Anatomy of an Angular Workspace
As a Technical Lead, you know that project architecture is the foundation of scalability. When you run ng new, Angular generates a strictly defined workspace. Following this standard structure allows multiple developers to collaborate seamlessly, as every file has a predictable home. In a clean architecture approach, we separate our core logic from our UI and our configuration.
- Root Configuration Files
The root of your project contains configuration files that govern the entire workspace, from build settings to dependency management.
- angular.json: The CLI configuration. It defines how your app is built, served, and tested.
- package.json: Manages your NPM dependencies and scripts (like
npm start). - tsconfig.json: Configures the TypeScript compiler options for the project.
- src/: The heart of the application where all source code lives.
- The 'src' Folder
Inside src, you find the files that actually get compiled into your web application. This is where the 'magic' happens.

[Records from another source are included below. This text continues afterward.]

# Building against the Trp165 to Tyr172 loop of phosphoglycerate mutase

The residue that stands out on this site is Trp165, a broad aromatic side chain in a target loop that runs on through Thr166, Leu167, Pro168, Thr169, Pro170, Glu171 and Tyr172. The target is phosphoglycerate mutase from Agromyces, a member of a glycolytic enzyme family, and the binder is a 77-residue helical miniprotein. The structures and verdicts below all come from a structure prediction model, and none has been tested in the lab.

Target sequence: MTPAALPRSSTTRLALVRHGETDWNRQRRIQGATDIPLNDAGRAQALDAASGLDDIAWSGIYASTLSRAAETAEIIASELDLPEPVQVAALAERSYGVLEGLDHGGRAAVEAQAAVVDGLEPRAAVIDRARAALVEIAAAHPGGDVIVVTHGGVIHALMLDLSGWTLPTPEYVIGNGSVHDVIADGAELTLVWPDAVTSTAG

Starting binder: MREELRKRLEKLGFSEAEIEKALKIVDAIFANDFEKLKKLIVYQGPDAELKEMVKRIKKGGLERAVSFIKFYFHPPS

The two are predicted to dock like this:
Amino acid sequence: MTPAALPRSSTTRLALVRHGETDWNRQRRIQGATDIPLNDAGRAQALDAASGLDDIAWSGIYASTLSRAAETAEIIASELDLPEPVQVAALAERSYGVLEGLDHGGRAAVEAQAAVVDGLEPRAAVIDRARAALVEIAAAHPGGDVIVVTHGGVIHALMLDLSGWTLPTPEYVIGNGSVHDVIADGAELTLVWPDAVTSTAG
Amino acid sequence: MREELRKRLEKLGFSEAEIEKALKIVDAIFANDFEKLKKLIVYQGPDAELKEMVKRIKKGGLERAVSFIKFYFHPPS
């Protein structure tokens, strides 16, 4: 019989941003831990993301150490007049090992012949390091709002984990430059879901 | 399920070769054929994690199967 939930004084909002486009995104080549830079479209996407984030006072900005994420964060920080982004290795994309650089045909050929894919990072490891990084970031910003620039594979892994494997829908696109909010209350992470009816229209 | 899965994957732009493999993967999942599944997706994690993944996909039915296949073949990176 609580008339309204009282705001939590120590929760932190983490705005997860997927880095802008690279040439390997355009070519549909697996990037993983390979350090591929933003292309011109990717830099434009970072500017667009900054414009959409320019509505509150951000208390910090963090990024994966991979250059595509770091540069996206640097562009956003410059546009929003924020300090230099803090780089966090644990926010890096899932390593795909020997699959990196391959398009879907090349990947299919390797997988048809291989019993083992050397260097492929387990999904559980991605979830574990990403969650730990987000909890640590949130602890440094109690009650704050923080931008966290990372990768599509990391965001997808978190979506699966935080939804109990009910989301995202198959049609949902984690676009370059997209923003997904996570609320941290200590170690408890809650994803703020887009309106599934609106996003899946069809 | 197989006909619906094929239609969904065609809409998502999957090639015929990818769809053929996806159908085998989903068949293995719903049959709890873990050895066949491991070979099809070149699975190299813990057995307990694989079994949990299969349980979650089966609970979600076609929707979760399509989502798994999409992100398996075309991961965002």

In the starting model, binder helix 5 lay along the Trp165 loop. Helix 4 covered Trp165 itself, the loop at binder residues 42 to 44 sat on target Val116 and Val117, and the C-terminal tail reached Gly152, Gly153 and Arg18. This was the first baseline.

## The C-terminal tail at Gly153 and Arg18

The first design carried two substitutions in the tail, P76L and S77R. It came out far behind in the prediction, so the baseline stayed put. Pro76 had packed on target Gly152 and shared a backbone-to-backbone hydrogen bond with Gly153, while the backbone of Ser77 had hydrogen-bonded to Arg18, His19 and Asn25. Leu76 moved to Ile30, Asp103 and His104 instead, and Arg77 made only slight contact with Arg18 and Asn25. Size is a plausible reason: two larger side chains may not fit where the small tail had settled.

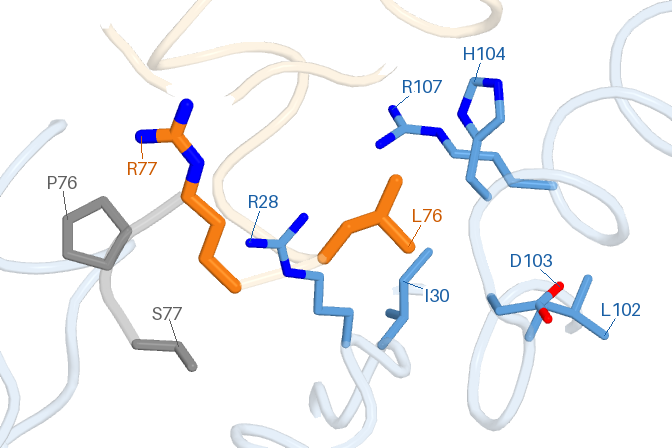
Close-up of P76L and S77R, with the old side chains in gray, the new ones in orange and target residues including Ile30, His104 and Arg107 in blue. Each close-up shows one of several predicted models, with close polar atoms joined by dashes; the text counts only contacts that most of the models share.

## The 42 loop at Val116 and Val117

| Folder/File | Description |
|---|---|
| app/ | Contains the components, services, and modules of your application. |
| assets/ | Stores static files like images, icons, and global configuration JSONs. |
| environments/ | Holds environment-specific variables (e.g., API URLs for Dev vs Prod). |
| index.html | The main HTML page served to users; Angular injects your app here. |
| main.ts | The entry point for the application that bootstraps the root module. |
| styles.scss | Global CSS/SCSS styles applied to the entire application. |
- The 'app' Folder Structure
Inside src/app, a common professional pattern is to group files by feature or type. For a complex tool like Revochamp, you might see subfolders like core/ (for singleton services), shared/ (for reusable UI components), and features/ (for specific app modules).
File Naming Conventions
Angular uses a specific naming convention: name.type.extension. For example, a component for user profiles would be named user-profile.component.ts. This makes it immediately obvious what each file does without opening it.